The trip went off without a hitch, and Burnett is looking forward to a sustained relationship with the school. He hopes to be able to provide services to other private schools in the area. “I know that my relationship with St. Charles Borromeo will continue,” Burnett says. “They were extremely pleased with the service.”
Premier Coaches Northwest is a small fleet consisting of two Krystal minibuses and a Temsa TS 35 motorcoach. Burnett and his wife, Cindy, started the company five years ago, and each of them are still primary chauffeurs, with two other part-time drivers. In fact, John Burnett was the driver on the eighth graders’ trip to Spokane.
Aside from the corporate work, weddings, and international tour groups, Burnett really values the private school business because of the well-behaved kids. “My wife used to be a school bus driver for 18 years, and she laid down the law, and a lot of times she felt like she
didn’t get support because the district and the school officials were afraid of the students,” he recalls. “When you get into private school they are paying to be there, and their parents are not going to put up with a lot of garbage.”
Another avenue Burnett is exploring is the fact that with some recent changes to the California Air Resources Board, charter bus companies that run older vehicles are not able to travel to the state since they do not meet emission standards. Burnett’s oldest vehicle is a 2010, which is compliant with the stricter emission regulations. He knows of some local schools that make such out-of-state trips, so he sees an opportunity for his boutique fleet to flourish.
Building From One
When Gary Day of American Limousine first started his company in 1990 with a Lincoln Town Car six-passenger s
tretch limousine, he could hardly imagine the day when he’d have a fleet consisting of full-size motorcoaches and school buses serving an active roster of private schools.

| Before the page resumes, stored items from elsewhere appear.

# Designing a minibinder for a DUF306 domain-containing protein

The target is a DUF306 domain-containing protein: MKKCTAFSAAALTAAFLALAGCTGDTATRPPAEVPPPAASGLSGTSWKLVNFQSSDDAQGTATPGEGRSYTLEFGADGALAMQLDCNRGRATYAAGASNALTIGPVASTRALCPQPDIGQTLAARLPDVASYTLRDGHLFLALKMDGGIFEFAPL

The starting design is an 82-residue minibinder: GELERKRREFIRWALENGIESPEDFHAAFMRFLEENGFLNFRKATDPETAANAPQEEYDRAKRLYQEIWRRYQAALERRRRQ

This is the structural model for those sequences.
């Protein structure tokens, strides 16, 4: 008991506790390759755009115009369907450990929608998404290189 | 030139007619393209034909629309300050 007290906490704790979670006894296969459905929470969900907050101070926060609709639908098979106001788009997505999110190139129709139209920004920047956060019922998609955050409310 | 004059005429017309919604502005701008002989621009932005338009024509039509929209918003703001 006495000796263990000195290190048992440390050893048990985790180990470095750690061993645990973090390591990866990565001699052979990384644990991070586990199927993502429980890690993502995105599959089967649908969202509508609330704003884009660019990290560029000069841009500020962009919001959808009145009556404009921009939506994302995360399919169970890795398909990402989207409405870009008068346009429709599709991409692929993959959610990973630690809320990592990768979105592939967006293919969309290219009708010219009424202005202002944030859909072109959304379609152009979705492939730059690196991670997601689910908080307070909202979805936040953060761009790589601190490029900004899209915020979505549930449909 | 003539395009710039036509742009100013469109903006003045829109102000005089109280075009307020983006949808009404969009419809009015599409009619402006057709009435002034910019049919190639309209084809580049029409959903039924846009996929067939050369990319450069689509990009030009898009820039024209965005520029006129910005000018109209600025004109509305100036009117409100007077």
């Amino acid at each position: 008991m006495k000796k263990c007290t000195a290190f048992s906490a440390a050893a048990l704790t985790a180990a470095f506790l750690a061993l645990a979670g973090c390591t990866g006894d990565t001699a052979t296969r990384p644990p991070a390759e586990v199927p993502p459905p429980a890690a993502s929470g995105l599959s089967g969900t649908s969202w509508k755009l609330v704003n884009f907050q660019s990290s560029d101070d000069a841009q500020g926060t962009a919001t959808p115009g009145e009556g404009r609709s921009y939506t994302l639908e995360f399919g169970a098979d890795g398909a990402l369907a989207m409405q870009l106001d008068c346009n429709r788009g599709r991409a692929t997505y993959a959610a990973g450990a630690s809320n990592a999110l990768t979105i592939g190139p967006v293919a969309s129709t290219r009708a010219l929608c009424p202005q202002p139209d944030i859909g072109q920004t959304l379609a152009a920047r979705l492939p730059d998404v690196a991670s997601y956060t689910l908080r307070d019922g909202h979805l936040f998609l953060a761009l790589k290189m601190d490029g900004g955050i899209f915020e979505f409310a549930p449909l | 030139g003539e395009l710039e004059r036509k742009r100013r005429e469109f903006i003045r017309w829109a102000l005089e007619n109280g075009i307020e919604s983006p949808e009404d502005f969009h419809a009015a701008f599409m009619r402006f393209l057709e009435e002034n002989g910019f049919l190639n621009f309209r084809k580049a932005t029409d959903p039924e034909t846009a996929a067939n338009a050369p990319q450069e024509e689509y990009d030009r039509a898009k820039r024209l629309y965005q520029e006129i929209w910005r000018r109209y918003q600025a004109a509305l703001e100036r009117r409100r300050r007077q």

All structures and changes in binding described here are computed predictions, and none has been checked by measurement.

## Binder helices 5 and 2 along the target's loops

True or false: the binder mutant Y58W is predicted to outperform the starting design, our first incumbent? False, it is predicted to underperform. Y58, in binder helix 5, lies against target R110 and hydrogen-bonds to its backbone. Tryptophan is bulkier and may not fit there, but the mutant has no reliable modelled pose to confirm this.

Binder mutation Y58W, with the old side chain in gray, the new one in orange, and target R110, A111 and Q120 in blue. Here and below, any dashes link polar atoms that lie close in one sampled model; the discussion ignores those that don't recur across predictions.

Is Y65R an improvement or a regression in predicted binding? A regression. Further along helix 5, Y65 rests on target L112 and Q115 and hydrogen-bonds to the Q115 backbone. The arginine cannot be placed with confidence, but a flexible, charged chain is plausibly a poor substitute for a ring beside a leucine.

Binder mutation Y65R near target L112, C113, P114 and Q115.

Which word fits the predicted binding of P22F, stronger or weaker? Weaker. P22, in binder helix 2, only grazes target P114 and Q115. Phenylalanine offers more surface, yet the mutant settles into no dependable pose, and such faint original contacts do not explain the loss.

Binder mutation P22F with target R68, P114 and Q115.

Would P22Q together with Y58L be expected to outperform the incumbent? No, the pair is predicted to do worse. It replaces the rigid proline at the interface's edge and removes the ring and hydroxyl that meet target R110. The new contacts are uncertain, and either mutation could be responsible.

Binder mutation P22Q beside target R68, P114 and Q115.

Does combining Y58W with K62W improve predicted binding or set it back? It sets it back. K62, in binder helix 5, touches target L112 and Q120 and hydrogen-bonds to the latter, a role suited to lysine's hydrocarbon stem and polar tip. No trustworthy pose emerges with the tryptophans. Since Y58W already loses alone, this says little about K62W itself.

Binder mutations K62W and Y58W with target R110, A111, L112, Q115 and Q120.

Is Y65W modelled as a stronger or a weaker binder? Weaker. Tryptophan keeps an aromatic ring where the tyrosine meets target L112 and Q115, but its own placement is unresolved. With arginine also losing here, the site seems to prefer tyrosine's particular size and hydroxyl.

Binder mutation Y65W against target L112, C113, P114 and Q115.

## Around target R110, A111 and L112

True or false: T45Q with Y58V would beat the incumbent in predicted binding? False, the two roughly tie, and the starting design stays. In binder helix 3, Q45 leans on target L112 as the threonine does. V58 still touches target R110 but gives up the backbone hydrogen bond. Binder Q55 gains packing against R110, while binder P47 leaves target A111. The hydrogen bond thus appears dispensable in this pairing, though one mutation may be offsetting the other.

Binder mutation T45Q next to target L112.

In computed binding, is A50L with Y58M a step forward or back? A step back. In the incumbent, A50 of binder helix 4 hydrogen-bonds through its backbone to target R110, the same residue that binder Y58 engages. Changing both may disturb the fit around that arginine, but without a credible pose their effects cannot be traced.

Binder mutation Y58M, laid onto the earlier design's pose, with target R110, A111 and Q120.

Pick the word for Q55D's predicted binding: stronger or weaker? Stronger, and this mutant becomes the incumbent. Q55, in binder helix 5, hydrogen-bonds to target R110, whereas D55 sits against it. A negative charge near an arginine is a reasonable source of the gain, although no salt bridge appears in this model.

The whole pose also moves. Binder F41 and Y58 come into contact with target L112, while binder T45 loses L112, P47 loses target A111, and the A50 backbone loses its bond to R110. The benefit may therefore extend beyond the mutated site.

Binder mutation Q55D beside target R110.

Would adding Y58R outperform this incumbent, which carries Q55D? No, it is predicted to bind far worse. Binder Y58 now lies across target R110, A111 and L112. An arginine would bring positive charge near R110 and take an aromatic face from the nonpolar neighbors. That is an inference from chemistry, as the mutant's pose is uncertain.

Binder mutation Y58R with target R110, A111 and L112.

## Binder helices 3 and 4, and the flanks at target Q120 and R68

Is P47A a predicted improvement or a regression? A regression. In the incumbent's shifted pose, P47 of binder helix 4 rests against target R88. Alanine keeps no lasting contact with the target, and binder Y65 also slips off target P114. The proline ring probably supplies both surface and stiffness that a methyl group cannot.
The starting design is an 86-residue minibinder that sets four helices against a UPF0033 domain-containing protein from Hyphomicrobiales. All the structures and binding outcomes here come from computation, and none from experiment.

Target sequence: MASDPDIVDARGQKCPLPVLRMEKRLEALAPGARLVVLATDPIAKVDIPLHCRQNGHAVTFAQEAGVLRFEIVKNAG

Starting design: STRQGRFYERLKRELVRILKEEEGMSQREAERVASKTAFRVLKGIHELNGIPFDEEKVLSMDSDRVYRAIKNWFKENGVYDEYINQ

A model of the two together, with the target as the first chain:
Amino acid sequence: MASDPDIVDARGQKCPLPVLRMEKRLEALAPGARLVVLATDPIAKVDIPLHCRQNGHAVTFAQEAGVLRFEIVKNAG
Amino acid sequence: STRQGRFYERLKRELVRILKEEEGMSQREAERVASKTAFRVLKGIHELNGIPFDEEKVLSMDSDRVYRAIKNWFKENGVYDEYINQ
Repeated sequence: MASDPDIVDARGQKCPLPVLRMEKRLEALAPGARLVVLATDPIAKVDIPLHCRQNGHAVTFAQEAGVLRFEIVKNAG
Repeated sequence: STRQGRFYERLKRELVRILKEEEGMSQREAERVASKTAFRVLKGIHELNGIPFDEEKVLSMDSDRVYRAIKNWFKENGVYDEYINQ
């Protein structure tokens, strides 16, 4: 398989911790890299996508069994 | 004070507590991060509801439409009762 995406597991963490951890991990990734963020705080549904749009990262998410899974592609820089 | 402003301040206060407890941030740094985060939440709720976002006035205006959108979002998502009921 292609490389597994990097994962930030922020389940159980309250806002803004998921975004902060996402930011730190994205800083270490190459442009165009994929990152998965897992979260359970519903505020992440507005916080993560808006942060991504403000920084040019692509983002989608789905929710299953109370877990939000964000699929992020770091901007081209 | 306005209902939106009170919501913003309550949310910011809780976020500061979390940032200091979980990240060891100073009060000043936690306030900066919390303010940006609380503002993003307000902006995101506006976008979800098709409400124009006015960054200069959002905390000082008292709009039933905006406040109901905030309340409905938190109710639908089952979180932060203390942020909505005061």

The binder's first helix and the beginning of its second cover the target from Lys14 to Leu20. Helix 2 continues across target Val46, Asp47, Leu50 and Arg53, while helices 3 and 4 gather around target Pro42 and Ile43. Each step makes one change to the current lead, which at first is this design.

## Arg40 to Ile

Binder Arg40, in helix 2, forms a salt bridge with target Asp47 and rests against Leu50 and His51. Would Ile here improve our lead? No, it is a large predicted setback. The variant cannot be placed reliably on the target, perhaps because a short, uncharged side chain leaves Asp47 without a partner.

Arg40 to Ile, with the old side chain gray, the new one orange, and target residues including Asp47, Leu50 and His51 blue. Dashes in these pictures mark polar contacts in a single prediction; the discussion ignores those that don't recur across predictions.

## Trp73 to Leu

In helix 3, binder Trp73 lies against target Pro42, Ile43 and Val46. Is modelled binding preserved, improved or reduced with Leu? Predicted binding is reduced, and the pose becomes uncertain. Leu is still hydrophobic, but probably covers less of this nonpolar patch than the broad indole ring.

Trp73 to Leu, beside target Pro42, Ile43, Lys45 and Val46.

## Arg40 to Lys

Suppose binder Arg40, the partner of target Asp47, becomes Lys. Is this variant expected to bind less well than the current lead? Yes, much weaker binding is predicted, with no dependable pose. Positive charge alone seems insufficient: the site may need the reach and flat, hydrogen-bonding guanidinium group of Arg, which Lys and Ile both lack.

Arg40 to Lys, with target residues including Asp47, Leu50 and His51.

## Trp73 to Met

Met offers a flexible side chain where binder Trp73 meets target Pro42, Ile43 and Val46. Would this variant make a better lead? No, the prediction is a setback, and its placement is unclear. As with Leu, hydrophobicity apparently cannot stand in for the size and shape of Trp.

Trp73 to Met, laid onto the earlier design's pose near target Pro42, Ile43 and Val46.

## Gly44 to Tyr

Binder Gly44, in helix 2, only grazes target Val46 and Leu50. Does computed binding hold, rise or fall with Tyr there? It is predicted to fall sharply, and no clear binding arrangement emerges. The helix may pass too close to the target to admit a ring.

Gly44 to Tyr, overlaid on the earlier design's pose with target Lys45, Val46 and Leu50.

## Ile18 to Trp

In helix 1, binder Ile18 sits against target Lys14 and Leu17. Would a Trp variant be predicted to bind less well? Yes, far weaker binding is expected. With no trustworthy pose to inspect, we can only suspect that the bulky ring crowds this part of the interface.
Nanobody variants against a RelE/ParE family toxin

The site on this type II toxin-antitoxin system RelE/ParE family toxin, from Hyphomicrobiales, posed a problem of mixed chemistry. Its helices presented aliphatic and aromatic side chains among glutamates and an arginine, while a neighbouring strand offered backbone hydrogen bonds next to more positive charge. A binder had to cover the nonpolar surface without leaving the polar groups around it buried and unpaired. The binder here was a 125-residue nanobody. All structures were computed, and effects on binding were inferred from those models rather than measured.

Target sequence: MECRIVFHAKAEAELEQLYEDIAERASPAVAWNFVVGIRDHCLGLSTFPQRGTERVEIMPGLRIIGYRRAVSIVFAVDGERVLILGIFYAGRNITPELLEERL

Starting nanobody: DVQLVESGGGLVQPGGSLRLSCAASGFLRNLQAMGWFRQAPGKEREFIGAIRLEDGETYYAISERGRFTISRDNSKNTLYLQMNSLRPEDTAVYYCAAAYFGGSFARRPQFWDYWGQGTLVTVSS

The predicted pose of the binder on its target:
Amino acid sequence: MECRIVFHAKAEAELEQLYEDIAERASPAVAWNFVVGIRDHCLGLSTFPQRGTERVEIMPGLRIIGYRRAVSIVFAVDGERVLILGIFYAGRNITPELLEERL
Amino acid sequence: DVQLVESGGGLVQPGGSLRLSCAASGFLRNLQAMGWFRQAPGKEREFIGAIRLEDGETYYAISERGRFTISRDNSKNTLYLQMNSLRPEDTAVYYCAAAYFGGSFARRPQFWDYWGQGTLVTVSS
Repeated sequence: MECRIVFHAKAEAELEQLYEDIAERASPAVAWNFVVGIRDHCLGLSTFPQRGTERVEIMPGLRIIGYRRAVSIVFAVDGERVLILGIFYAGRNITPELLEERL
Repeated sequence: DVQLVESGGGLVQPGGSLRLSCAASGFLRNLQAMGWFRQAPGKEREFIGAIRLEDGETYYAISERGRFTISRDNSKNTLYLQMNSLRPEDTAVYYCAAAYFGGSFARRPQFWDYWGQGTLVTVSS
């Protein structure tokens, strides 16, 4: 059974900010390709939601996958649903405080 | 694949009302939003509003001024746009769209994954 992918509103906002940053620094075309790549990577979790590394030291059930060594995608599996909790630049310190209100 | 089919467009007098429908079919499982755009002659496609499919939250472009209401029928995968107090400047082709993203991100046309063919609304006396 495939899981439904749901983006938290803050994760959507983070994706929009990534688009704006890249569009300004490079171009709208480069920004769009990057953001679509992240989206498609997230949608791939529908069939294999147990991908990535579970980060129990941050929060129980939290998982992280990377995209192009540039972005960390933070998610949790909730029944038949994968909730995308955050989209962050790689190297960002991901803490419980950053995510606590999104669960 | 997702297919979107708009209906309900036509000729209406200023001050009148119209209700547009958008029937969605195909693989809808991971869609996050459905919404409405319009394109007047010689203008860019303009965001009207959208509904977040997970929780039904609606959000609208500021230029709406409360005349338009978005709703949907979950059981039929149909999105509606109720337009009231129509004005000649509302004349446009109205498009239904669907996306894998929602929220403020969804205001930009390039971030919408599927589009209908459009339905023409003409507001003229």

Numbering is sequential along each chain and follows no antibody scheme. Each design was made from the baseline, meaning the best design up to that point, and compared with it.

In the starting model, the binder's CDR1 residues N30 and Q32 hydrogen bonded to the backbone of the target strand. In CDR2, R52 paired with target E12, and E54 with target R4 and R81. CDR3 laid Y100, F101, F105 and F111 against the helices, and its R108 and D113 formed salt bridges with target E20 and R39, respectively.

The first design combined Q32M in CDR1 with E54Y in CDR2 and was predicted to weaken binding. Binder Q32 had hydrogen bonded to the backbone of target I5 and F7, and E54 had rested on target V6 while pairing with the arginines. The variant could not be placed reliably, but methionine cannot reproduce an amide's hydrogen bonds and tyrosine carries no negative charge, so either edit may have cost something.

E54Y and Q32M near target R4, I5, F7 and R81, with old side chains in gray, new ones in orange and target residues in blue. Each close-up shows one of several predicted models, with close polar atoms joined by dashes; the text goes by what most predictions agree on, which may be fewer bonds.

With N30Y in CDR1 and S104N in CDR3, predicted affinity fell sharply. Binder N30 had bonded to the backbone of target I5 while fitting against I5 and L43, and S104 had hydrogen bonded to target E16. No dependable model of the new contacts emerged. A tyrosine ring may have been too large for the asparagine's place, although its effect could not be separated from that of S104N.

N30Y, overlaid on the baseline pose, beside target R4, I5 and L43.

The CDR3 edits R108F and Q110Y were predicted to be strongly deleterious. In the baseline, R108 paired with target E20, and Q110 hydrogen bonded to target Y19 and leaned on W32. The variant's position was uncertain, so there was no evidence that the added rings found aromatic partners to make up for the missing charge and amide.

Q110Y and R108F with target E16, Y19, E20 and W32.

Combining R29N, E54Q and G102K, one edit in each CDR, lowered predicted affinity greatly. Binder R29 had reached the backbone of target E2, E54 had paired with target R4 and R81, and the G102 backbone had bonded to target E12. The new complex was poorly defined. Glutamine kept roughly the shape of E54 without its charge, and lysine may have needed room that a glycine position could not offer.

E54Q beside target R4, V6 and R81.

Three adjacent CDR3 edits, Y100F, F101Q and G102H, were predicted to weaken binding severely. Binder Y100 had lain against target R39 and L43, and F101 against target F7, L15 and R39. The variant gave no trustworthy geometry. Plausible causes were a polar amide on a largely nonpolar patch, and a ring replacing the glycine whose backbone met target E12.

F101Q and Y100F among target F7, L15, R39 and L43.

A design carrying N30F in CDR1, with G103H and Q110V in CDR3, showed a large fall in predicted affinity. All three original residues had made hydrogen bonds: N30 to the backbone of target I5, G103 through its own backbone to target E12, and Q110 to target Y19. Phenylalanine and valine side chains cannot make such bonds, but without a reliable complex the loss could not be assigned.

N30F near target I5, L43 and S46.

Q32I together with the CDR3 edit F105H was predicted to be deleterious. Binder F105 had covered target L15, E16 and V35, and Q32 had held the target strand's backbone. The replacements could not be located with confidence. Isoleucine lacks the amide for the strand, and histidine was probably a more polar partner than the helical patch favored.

Today, with a full limo, bus and motorcoach fleet that includes even a trolley, Day has established his company in the Baltimore area for high-quality transportation, including a market in private schools. “As of the last calendar year, we have about 15 schools we service,” Day says. “We don’t do things for every one of them every day; some of them use us just for field trips while others do use us every day.”
The school niche has become a substantial percentage of American Limousine’s revenue. And as with Premier Coaches Northwest, private schools are the primary target.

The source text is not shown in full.